▶ GOAL OF THE EXERCISE
Below is some data. Retype exactly the lines starting at the one with "## Step 7: L:Arg30Tyr" and ending at the one with "Now L:Arg30, the".
═════ DATA FOR PROCESSING ═════
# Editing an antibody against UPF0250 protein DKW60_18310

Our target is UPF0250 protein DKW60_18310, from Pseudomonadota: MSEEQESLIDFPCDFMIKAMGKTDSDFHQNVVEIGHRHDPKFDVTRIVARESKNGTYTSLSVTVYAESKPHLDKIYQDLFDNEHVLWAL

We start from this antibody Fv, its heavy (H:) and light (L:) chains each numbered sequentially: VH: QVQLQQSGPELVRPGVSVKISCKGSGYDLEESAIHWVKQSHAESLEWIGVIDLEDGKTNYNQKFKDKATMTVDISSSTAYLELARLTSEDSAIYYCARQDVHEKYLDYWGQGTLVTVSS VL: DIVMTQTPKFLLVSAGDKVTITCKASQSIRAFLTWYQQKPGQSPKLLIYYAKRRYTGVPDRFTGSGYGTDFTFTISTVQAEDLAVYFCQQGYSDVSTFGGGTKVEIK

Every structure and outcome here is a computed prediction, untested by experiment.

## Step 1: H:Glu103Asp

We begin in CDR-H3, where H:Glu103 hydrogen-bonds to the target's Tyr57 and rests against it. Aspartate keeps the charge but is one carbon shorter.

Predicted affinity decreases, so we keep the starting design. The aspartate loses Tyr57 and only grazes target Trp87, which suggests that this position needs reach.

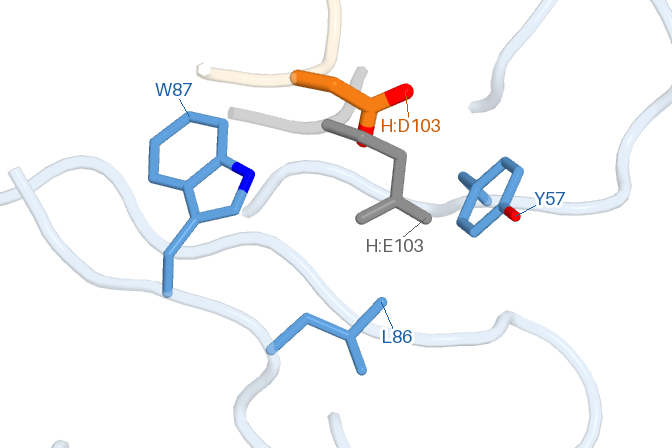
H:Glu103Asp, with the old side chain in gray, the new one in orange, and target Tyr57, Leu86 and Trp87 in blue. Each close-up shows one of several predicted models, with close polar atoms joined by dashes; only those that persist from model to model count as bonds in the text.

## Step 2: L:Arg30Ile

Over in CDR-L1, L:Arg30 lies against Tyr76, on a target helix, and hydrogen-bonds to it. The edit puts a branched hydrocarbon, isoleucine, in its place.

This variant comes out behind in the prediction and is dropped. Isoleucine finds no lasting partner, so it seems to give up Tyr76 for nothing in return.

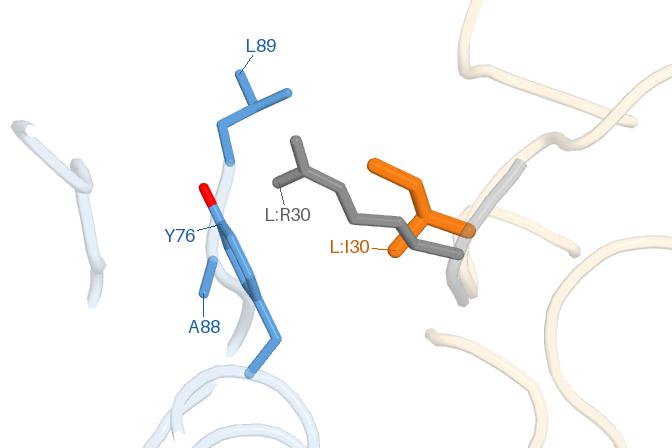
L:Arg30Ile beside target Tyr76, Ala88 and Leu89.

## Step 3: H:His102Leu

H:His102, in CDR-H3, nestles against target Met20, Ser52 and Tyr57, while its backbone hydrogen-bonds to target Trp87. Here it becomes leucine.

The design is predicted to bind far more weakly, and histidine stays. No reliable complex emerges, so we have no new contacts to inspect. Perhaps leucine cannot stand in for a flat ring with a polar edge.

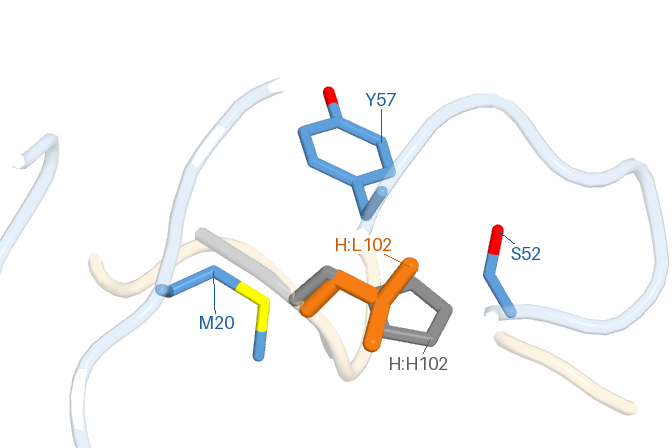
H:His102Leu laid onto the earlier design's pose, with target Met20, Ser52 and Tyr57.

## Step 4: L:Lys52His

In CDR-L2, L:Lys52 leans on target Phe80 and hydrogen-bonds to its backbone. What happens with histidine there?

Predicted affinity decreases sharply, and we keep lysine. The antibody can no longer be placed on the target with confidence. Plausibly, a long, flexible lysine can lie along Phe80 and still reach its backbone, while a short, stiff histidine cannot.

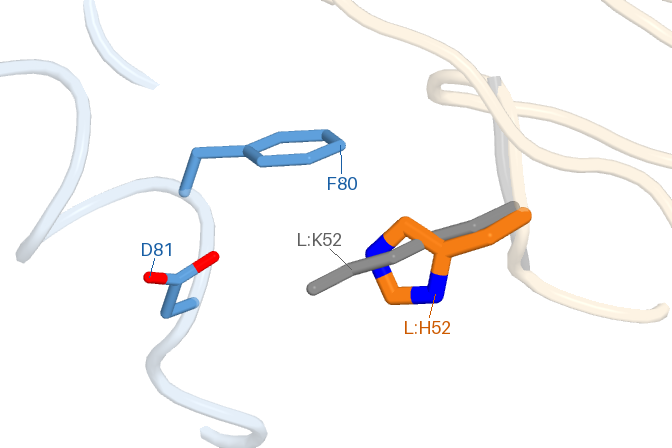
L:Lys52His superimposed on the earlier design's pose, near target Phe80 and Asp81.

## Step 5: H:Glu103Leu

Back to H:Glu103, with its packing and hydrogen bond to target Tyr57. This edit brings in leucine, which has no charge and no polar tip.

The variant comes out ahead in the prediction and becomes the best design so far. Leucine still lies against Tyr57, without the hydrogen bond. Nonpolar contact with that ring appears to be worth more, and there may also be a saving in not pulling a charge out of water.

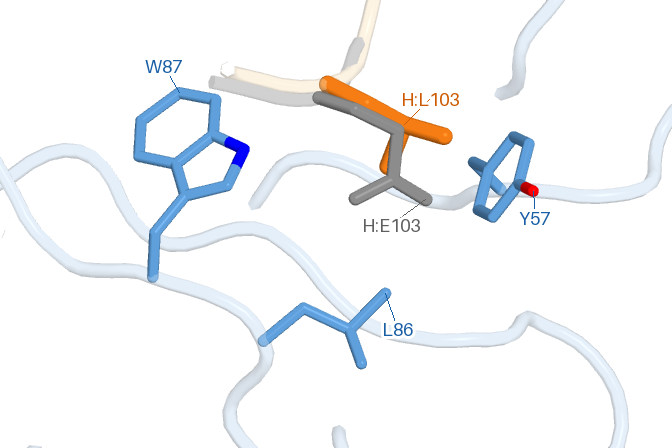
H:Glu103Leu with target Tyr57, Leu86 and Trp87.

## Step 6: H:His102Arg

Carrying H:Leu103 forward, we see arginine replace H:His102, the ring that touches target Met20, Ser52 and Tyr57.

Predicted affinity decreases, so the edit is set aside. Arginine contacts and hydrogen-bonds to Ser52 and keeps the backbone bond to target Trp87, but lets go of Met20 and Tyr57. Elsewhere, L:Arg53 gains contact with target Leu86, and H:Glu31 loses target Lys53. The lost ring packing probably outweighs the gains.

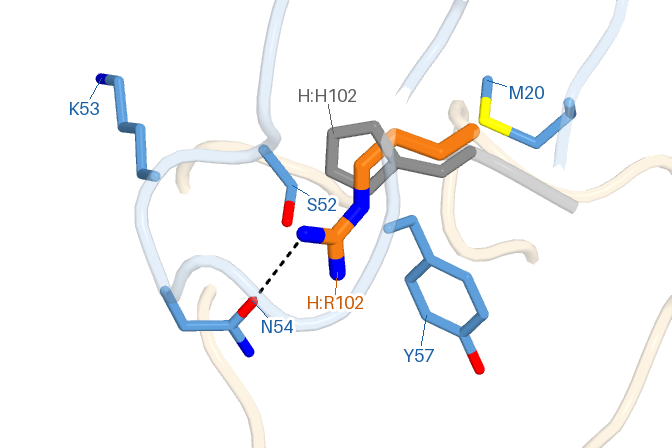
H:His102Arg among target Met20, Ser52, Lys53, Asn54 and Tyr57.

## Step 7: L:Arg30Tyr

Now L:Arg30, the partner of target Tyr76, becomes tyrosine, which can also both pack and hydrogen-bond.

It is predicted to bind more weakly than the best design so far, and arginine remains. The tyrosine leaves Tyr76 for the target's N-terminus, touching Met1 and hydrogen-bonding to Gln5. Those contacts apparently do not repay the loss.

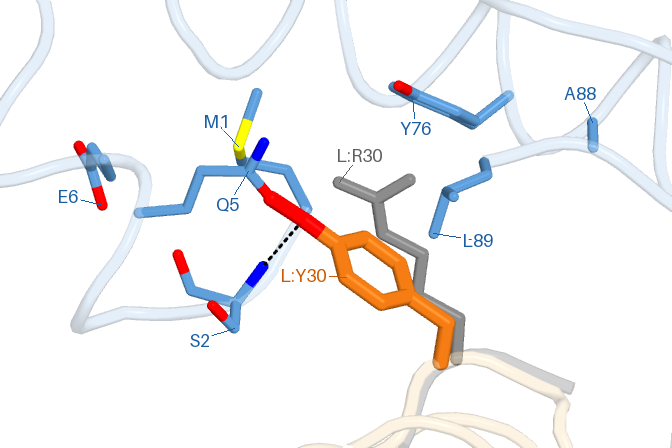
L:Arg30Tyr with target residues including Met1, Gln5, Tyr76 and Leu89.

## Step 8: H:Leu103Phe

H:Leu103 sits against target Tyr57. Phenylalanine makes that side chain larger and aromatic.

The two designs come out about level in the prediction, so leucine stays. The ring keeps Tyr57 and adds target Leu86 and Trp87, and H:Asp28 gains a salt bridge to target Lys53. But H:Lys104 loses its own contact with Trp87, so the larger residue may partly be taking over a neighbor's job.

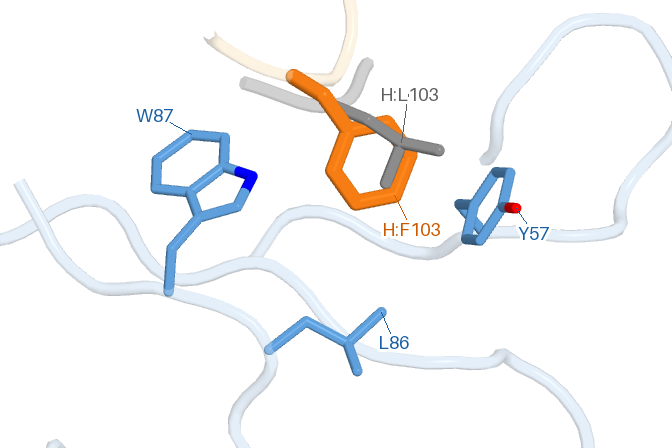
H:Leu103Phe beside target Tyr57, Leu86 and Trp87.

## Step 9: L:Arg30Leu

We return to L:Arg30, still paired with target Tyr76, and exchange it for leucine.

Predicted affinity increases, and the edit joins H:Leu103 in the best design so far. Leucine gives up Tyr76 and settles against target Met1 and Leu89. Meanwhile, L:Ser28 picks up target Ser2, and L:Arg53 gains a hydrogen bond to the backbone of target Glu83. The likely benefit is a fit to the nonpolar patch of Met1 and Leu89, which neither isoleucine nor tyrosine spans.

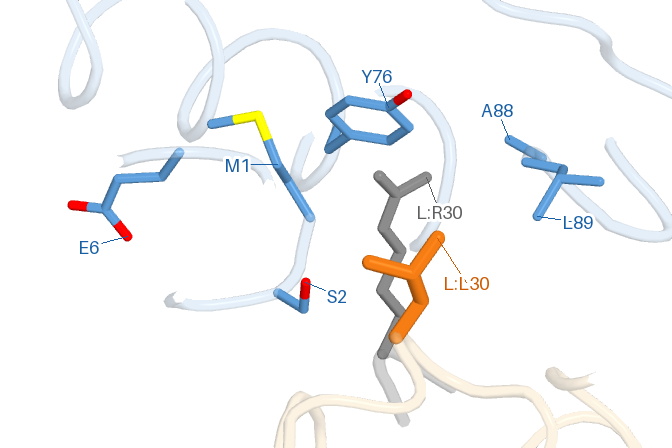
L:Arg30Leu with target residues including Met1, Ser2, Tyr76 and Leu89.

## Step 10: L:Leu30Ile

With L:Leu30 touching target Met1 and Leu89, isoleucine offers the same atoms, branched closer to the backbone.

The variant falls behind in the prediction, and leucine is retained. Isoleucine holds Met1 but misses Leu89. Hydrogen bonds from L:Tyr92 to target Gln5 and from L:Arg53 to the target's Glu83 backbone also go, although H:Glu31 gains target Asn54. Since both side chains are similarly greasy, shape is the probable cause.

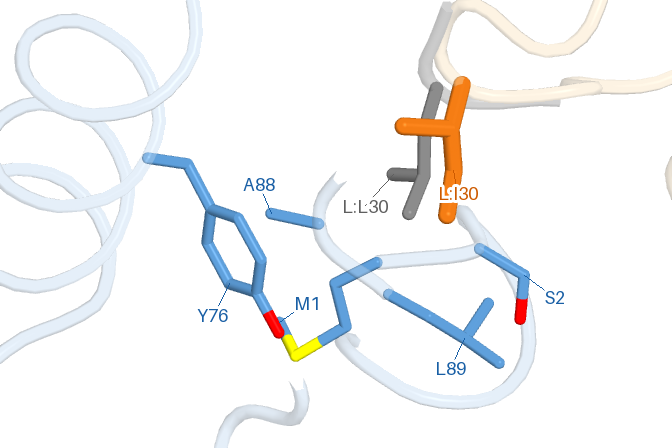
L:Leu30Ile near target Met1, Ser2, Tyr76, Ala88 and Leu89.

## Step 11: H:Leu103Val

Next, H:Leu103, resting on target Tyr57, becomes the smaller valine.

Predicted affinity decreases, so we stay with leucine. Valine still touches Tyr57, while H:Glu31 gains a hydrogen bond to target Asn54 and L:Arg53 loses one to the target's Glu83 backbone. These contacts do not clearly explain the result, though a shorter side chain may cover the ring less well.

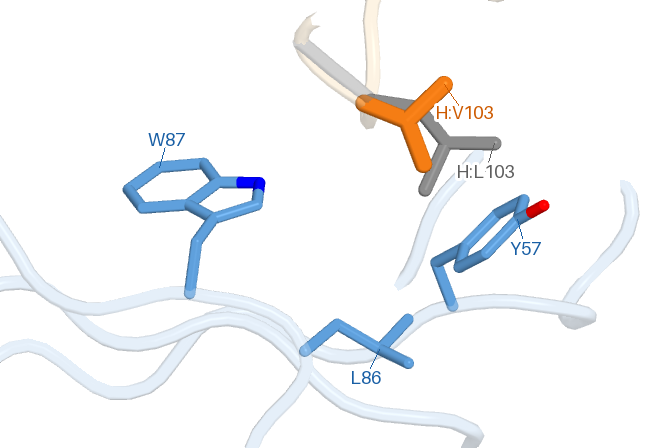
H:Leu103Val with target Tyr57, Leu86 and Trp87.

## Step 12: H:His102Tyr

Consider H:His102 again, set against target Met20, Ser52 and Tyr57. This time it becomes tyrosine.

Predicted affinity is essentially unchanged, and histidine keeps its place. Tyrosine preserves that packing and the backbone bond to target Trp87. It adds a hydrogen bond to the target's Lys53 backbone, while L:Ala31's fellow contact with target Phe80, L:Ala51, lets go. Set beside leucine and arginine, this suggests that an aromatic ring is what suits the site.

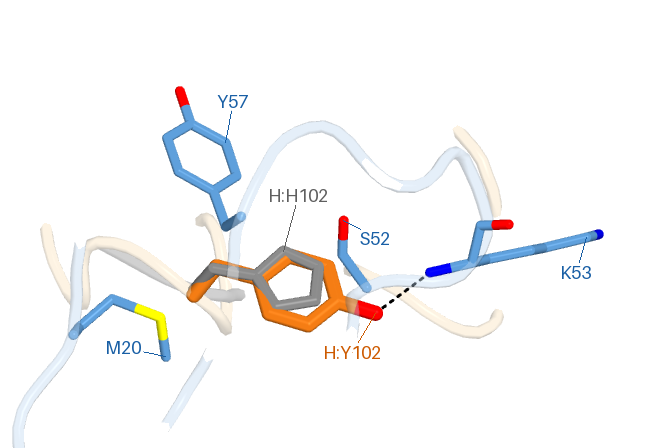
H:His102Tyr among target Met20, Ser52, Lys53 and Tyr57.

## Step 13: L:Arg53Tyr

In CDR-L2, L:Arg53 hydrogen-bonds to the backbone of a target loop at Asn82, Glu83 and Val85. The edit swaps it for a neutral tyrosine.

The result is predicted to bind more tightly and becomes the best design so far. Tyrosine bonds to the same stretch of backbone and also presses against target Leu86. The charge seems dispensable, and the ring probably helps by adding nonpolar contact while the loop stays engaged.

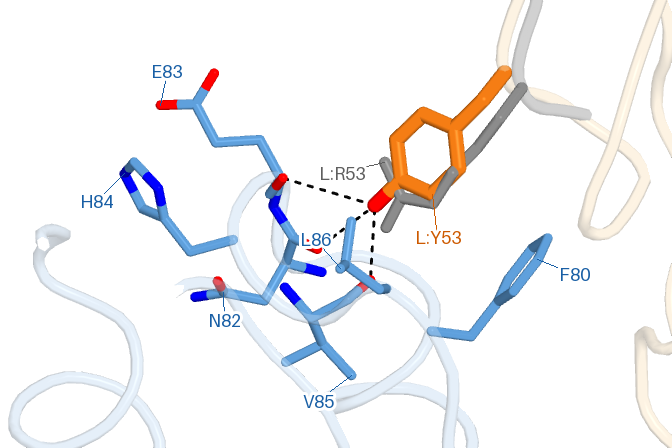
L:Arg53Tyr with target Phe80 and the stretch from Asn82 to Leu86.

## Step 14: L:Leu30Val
═════
▶ SOLUTION FOR THIS TASK
## Step 7: L:Arg30Tyr

Now L:Arg30, the partner of target Tyr76, becomes tyrosine, which can also both pack and hydrogen-bond.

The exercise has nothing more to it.